Exercise input:
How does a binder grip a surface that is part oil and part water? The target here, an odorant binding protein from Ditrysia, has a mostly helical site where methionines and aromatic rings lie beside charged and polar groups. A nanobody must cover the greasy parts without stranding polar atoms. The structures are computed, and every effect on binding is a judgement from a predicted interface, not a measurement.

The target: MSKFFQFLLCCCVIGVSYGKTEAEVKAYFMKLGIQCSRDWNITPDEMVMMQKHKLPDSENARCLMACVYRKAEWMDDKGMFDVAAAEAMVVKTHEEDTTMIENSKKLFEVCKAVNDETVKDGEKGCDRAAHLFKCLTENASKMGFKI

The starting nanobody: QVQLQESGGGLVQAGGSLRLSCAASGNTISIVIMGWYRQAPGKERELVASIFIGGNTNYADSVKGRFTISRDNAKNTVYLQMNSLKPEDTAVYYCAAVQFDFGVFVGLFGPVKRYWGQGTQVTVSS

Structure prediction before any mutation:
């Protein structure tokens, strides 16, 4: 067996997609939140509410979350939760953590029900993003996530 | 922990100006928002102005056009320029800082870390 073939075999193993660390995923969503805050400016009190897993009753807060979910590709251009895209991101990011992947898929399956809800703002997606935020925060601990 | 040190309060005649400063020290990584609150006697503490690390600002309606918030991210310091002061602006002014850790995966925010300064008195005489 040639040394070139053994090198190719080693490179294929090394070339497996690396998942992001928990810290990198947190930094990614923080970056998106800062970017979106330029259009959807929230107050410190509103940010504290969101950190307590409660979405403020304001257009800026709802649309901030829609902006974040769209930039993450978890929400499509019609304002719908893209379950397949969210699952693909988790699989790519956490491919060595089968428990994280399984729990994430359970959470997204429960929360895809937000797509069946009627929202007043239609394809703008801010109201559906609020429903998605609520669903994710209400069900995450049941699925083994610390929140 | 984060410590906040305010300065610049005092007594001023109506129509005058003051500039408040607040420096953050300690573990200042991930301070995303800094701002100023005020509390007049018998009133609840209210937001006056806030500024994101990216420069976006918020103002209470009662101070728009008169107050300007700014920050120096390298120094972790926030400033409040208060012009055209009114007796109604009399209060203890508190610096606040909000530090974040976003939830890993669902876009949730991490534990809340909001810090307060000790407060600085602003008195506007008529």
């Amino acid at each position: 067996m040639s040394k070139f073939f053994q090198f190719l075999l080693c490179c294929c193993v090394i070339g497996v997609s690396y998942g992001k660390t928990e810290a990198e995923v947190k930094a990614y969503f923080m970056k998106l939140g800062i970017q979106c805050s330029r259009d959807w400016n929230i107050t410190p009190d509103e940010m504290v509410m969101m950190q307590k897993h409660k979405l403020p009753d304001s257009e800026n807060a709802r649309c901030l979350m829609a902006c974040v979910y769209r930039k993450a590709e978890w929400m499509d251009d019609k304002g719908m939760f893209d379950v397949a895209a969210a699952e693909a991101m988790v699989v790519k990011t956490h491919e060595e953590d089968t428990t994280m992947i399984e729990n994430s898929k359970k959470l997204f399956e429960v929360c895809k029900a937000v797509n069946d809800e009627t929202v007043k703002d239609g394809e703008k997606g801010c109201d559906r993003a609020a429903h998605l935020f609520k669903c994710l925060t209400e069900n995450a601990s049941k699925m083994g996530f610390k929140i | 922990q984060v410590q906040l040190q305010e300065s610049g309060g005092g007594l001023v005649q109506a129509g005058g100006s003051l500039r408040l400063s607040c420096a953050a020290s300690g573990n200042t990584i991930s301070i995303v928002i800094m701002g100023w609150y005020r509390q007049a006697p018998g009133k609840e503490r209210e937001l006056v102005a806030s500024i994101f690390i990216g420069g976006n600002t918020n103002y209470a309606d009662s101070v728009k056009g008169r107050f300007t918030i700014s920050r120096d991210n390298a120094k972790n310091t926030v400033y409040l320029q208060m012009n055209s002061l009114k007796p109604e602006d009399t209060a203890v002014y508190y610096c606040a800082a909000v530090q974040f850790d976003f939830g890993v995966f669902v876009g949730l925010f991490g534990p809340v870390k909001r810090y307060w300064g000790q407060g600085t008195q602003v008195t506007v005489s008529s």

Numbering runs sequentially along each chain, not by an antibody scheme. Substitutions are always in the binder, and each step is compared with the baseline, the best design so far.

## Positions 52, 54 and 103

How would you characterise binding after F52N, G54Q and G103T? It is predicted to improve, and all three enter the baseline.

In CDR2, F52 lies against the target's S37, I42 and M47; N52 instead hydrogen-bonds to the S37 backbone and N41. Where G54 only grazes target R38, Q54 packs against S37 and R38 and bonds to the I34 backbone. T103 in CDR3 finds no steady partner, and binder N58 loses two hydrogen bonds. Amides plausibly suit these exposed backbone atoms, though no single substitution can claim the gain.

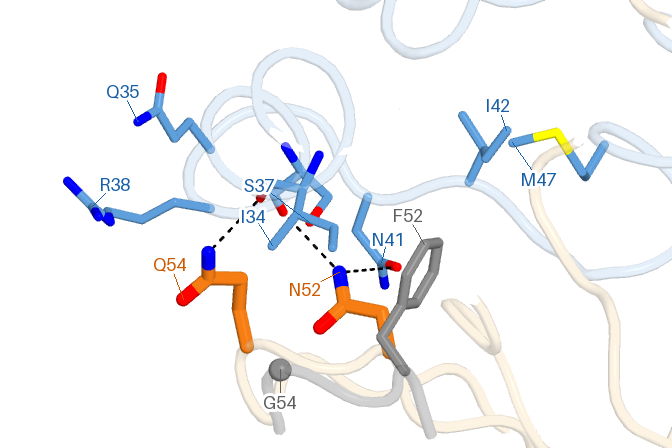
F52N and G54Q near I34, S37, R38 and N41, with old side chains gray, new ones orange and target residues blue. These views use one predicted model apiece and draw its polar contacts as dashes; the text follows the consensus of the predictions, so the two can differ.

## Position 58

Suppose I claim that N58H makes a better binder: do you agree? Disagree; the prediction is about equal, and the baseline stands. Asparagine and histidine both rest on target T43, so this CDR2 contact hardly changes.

Exercise details: Everything in the records except the pictures is to be repeated exactly.

Completed exercise:
How does a binder grip a surface that is part oil and part water? The target here, an odorant binding protein from Ditrysia, has a mostly helical site where methionines and aromatic rings lie beside charged and polar groups. A nanobody must cover the greasy parts without stranding polar atoms. The structures are computed, and every effect on binding is a judgement from a predicted interface, not a measurement.

The target: MSKFFQFLLCCCVIGVSYGKTEAEVKAYFMKLGIQCSRDWNITPDEMVMMQKHKLPDSENARCLMACVYRKAEWMDDKGMFDVAAAEAMVVKTHEEDTTMIENSKKLFEVCKAVNDETVKDGEKGCDRAAHLFKCLTENASKMGFKI

The starting nanobody: QVQLQESGGGLVQAGGSLRLSCAASGNTISIVIMGWYRQAPGKERELVASIFIGGNTNYADSVKGRFTISRDNAKNTVYLQMNSLKPEDTAVYYCAAVQFDFGVFVGLFGPVKRYWGQGTQVTVSS

Structure prediction before any mutation:
């Protein structure tokens, strides 16, 4: 067996997609939140509410979350939760953590029900993003996530 | 922990100006928002102005056009320029800082870390 073939075999193993660390995923969503805050400016009190897993009753807060979910590709251009895209991101990011992947898929399956809800703002997606935020925060601990 | 040190309060005649400063020290990584609150006697503490690390600002309606918030991210310091002061602006002014850790995966925010300064008195005489 040639040394070139053994090198190719080693490179294929090394070339497996690396998942992001928990810290990198947190930094990614923080970056998106800062970017979106330029259009959807929230107050410190509103940010504290969101950190307590409660979405403020304001257009800026709802649309901030829609902006974040769209930039993450978890929400499509019609304002719908893209379950397949969210699952693909988790699989790519956490491919060595089968428990994280399984729990994430359970959470997204429960929360895809937000797509069946009627929202007043239609394809703008801010109201559906609020429903998605609520669903994710209400069900995450049941699925083994610390929140 | 984060410590906040305010300065610049005092007594001023109506129509005058003051500039408040607040420096953050300690573990200042991930301070995303800094701002100023005020509390007049018998009133609840209210937001006056806030500024994101990216420069976006918020103002209470009662101070728009008169107050300007700014920050120096390298120094972790926030400033409040208060012009055209009114007796109604009399209060203890508190610096606040909000530090974040976003939830890993669902876009949730991490534990809340909001810090307060000790407060600085602003008195506007008529």
């Amino acid at each position: 067996m040639s040394k070139f073939f053994q090198f190719l075999l080693c490179c294929c193993v090394i070339g497996v997609s690396y998942g992001k660390t928990e810290a990198e995923v947190k930094a990614y969503f923080m970056k998106l939140g800062i970017q979106c805050s330029r259009d959807w400016n929230i107050t410190p009190d509103e940010m504290v509410m969101m950190q307590k897993h409660k979405l403020p009753d304001s257009e800026n807060a709802r649309c901030l979350m829609a902006c974040v979910y769209r930039k993450a590709e978890w929400m499509d251009d019609k304002g719908m939760f893209d379950v397949a895209a969210a699952e693909a991101m988790v699989v790519k990011t956490h491919e060595e953590d089968t428990t994280m992947i399984e729990n994430s898929k359970k959470l997204f399956e429960v929360c895809k029900a937000v797509n069946d809800e009627t929202v007043k703002d239609g394809e703008k997606g801010c109201d559906r993003a609020a429903h998605l935020f609520k669903c994710l925060t209400e069900n995450a601990s049941k699925m083994g996530f610390k929140i | 922990q984060v410590q906040l040190q305010e300065s610049g309060g005092g007594l001023v005649q109506a129509g005058g100006s003051l500039r408040l400063s607040c420096a953050a020290s300690g573990n200042t990584i991930s301070i995303v928002i800094m701002g100023w609150y005020r509390q007049a006697p018998g009133k609840e503490r209210e937001l006056v102005a806030s500024i994101f690390i990216g420069g976006n600002t918020n103002y209470a309606d009662s101070v728009k056009g008169r107050f300007t918030i700014s920050r120096d991210n390298a120094k972790n310091t926030v400033y409040l320029q208060m012009n055209s002061l009114k007796p109604e602006d009399t209060a203890v002014y508190y610096c606040a800082a909000v530090q974040f850790d976003f939830g890993v995966f669902v876009g949730l925010f991490g534990p809340v870390k909001r810090y307060w300064g000790q407060g600085t008195q602003v008195t506007v005489s008529s």

Numbering runs sequentially along each chain, not by an antibody scheme. Substitutions are always in the binder, and each step is compared with the baseline, the best design so far.

## Positions 52, 54 and 103

How would you characterise binding after F52N, G54Q and G103T? It is predicted to improve, and all three enter the baseline.

In CDR2, F52 lies against the target's S37, I42 and M47; N52 instead hydrogen-bonds to the S37 backbone and N41. Where G54 only grazes target R38, Q54 packs against S37 and R38 and bonds to the I34 backbone. T103 in CDR3 finds no steady partner, and binder N58 loses two hydrogen bonds. Amides plausibly suit these exposed backbone atoms, though no single substitution can claim the gain.

F52N and G54Q near I34, S37, R38 and N41, with old side chains gray, new ones orange and target residues blue. These views use one predicted model apiece and draw its polar contacts as dashes; the text follows the consensus of the predictions, so the two can differ.

## Position 58

Suppose I claim that N58H makes a better binder: do you agree? Disagree; the prediction is about equal, and the baseline stands. Asparagine and histidine both rest on target T43, so this CDR2 contact hardly changes.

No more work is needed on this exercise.